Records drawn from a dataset
Content starts

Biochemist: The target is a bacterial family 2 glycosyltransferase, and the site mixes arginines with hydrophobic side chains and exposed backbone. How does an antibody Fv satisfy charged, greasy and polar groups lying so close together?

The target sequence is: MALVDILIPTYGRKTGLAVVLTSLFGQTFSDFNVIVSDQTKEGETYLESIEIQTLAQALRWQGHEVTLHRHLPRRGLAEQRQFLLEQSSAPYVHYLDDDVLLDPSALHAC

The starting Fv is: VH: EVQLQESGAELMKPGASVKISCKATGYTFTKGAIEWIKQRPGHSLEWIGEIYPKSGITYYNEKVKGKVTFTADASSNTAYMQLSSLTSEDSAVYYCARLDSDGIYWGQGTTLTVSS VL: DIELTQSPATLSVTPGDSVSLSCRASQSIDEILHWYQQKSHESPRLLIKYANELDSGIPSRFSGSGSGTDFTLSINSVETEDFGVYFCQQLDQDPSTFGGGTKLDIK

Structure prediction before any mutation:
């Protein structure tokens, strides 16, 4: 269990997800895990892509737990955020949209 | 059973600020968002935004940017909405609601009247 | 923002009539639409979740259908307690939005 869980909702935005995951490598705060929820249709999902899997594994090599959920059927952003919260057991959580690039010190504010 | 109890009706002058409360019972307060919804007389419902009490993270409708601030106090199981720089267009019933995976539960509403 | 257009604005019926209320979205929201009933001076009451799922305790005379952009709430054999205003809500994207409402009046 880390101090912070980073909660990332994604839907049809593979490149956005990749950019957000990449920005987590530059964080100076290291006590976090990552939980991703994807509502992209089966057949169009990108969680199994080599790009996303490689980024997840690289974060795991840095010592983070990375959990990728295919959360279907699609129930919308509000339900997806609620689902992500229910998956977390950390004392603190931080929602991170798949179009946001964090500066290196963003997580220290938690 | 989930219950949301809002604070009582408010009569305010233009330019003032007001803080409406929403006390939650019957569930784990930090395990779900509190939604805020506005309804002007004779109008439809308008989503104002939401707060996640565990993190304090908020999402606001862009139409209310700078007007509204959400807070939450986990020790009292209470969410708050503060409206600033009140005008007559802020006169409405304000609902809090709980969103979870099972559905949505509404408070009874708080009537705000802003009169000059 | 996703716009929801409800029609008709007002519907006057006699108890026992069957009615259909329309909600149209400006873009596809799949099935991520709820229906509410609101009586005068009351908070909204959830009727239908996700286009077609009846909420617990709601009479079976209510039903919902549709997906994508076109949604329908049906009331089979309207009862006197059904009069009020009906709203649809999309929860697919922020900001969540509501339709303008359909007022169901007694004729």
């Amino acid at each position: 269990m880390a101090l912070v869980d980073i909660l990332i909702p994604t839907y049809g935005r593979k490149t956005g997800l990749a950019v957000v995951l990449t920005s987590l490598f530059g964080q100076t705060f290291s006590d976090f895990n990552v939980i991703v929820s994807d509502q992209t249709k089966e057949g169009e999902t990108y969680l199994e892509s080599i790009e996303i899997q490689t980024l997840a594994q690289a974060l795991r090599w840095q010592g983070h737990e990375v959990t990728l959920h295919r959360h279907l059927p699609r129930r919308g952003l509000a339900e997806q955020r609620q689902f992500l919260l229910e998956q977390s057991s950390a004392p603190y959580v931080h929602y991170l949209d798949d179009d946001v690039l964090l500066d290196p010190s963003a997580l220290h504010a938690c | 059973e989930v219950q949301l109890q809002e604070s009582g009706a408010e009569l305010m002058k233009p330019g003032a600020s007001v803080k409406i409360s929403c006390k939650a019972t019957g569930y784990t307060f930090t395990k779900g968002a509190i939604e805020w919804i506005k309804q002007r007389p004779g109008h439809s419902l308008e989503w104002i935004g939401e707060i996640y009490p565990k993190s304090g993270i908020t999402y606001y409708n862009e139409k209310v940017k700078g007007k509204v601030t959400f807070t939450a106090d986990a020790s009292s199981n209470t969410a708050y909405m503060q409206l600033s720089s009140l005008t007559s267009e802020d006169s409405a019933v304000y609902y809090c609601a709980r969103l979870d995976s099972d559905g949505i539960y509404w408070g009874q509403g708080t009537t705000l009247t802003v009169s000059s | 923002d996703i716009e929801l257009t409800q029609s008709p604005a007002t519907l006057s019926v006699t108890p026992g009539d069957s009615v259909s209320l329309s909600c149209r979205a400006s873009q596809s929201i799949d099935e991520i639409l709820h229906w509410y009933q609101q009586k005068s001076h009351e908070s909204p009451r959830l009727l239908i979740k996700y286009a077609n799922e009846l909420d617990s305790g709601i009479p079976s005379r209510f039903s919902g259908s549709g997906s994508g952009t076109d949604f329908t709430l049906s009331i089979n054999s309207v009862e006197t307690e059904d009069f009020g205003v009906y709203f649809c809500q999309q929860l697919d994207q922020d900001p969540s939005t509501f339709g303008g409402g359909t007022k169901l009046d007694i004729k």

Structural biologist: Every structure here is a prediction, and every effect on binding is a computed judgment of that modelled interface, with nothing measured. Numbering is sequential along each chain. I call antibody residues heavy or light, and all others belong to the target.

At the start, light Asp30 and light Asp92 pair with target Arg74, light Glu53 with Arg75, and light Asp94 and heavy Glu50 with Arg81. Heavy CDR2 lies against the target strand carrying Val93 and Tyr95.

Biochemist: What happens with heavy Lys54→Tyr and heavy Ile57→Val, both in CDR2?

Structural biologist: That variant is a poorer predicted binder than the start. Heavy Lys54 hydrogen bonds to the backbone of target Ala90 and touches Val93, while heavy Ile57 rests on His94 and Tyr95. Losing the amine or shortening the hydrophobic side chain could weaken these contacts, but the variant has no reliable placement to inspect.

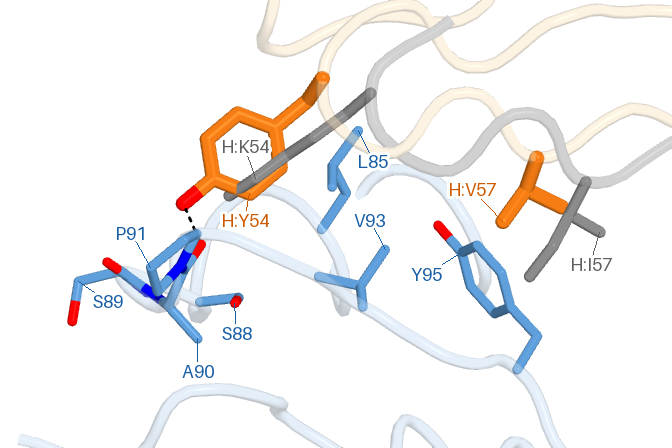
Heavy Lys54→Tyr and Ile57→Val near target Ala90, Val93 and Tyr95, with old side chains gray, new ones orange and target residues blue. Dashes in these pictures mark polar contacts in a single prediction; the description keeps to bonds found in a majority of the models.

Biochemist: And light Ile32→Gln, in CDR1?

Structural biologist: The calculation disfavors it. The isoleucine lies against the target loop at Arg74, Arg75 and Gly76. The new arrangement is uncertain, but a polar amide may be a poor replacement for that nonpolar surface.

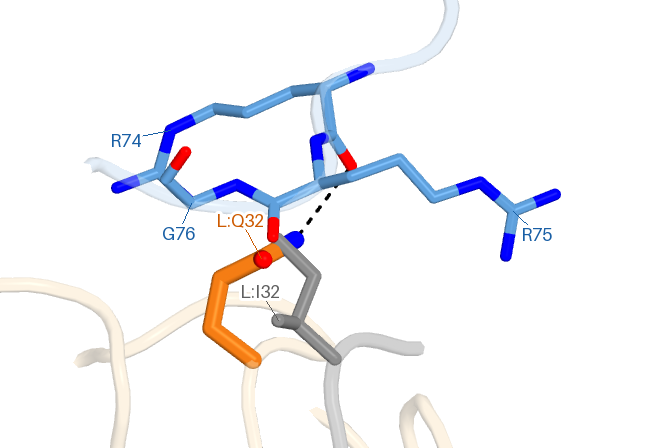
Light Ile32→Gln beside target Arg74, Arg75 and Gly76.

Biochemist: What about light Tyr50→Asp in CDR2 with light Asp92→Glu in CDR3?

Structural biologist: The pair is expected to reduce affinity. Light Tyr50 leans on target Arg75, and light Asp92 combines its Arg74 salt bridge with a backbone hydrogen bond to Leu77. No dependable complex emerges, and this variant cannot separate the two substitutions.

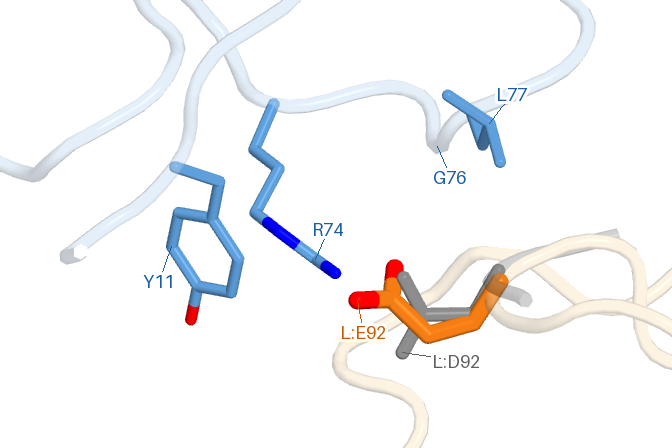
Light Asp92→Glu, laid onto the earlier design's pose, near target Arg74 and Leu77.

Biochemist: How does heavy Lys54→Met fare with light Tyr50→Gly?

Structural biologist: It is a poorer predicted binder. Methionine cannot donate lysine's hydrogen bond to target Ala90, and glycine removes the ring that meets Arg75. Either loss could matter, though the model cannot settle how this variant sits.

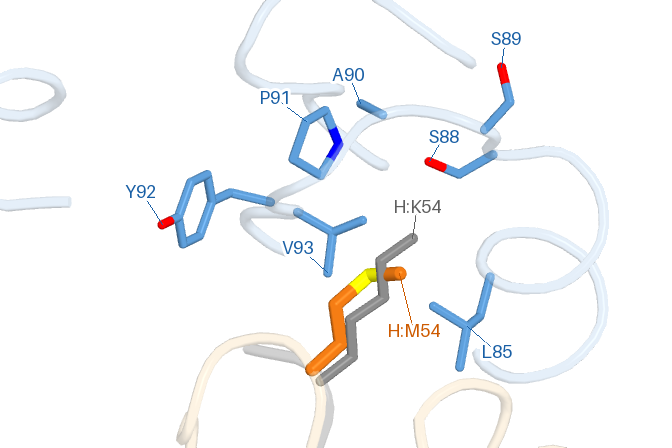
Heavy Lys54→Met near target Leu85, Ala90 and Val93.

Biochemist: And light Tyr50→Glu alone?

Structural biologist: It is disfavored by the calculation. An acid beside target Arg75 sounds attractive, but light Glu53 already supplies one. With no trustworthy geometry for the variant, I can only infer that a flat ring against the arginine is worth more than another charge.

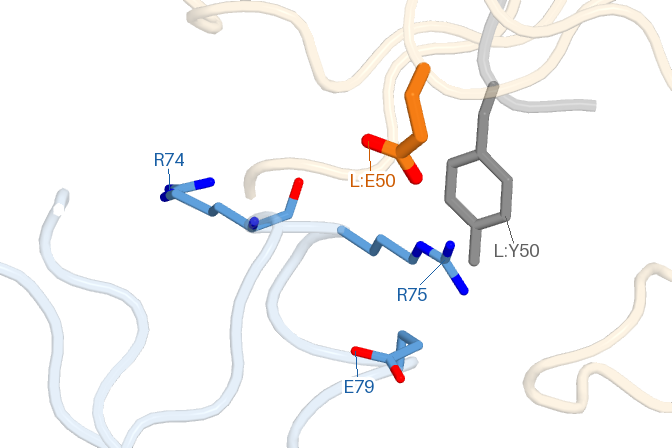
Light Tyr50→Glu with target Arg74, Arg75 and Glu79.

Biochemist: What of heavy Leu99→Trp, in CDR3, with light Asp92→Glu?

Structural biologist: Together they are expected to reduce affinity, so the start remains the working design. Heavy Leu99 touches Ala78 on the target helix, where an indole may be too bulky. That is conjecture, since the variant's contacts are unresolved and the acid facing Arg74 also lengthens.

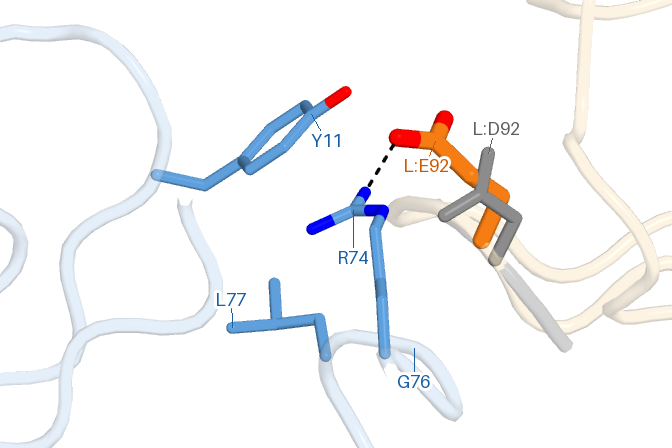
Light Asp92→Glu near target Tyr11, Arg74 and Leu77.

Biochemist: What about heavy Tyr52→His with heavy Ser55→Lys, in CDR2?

Content ends

• TASK OBJECTIVE:
Precisely those lines above that run from the line with "Structural biologist: The pair" up to and including the line with "Biochemist: What of" are to be set down, with the pictures omitted.

• RESPONSE AREA:
Structural biologist: The pair is expected to reduce affinity. Light Tyr50 leans on target Arg75, and light Asp92 combines its Arg74 salt bridge with a backbone hydrogen bond to Leu77. No dependable complex emerges, and this variant cannot separate the two substitutions.

Light Asp92→Glu, laid onto the earlier design's pose, near target Arg74 and Leu77.

Biochemist: How does heavy Lys54→Met fare with light Tyr50→Gly?

Structural biologist: It is a poorer predicted binder. Methionine cannot donate lysine's hydrogen bond to target Ala90, and glycine removes the ring that meets Arg75. Either loss could matter, though the model cannot settle how this variant sits.

Heavy Lys54→Met near target Leu85, Ala90 and Val93.

Biochemist: And light Tyr50→Glu alone?

Structural biologist: It is disfavored by the calculation. An acid beside target Arg75 sounds attractive, but light Glu53 already supplies one. With no trustworthy geometry for the variant, I can only infer that a flat ring against the arginine is worth more than another charge.

Light Tyr50→Glu with target Arg74, Arg75 and Glu79.

Biochemist: What of heavy Leu99→Trp, in CDR3, with light Asp92→Glu?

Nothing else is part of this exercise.